If The Trump Administration Isn’t Going To Defend The Health Law In This Lawsuit, Who Will?
In May, the court allowed more than a dozen Democratic attorneys general to “intervene” in the case and defend the law.
“The goal of Texas’ lawsuit is to leave Americans without health insurance, forcing them to choose between their health and other needs,” said California Attorney General Xavier Becerra. Allowing the Democratic officials to join the suit “allows us to protect the health and well-being of these Americans by defending affordable access to healthcare.”
If Nothing Is Going To Happen Right Away, Why Is This Such A Big Deal?
The guarantees for coverage for people with preexisting conditions are among those most valued by the public.
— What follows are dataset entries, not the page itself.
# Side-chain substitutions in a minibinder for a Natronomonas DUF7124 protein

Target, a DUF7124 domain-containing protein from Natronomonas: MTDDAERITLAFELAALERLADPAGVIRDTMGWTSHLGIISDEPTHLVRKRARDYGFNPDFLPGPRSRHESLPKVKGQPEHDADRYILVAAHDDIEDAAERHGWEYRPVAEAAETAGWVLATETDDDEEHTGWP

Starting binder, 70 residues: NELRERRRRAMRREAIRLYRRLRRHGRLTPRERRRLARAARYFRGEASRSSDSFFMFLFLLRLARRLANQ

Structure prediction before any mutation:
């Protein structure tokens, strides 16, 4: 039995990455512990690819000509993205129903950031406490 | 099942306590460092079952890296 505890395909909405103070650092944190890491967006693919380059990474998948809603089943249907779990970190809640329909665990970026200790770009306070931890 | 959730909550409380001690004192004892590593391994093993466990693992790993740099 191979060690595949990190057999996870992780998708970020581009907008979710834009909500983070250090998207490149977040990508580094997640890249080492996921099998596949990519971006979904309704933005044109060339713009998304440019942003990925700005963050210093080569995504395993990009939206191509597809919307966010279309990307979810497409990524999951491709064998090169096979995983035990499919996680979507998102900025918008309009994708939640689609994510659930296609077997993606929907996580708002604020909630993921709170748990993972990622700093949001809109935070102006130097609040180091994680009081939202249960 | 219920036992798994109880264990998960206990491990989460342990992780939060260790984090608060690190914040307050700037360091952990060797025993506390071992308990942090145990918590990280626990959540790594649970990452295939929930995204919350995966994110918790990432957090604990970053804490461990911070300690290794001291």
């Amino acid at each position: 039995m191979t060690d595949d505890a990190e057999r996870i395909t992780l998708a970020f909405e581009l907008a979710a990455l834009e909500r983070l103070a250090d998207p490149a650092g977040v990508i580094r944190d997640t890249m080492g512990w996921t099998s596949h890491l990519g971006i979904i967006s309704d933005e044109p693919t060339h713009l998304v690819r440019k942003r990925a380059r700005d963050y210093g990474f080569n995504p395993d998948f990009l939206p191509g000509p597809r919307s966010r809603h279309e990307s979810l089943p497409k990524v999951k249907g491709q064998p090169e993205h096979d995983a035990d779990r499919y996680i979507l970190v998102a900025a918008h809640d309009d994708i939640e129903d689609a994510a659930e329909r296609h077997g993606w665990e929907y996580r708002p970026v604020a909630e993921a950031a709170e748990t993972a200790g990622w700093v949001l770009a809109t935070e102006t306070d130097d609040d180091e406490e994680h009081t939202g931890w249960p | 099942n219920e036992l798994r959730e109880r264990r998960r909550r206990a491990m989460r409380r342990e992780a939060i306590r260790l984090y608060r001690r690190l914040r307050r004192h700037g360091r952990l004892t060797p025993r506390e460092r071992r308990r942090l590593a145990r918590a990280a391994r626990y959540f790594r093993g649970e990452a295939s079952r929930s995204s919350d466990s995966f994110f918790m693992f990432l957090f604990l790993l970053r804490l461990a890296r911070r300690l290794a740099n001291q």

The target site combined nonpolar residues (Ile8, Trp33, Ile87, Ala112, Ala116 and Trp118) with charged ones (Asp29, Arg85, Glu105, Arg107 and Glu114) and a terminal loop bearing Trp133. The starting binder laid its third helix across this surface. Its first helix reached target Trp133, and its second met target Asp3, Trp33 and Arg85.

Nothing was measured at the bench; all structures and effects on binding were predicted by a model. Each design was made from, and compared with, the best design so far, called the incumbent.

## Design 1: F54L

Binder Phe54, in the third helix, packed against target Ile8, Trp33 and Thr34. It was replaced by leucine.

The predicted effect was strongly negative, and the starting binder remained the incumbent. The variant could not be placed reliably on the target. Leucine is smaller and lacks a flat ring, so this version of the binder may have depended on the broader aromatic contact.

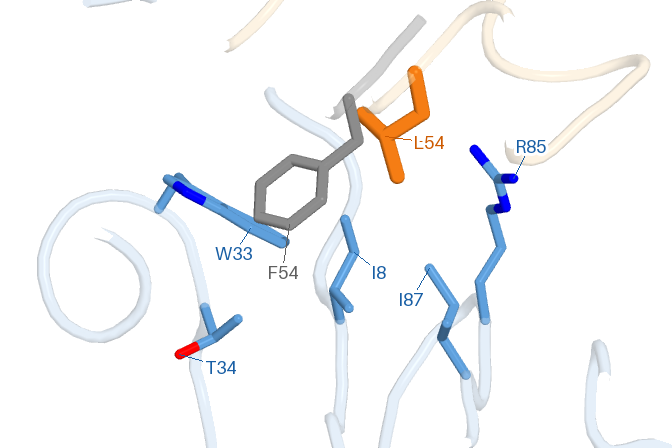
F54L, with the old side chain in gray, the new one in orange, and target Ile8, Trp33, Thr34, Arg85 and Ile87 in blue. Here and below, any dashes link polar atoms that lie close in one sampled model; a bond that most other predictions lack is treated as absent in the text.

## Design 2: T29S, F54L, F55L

Even if the lawsuit stands little chance of success, putting those provisions back in play can create uncertainty for insurers and patients. It could also possibly provide Democrats another talking point for the coming midterm elections in November.
Legal experts also point out that the Trump administration’s failure to defend the law could have long-lasting implications for the rule of law in the nation.
“If the Justice Department can just throw in the towel whenever a law is challenged in court, it can effectively pick and choose which laws should remain on the books,” wrote Bagley. “That’s as flagrant a violation of the President’s constitutional duty to take care that the laws are faithfully executed as you can imagine.”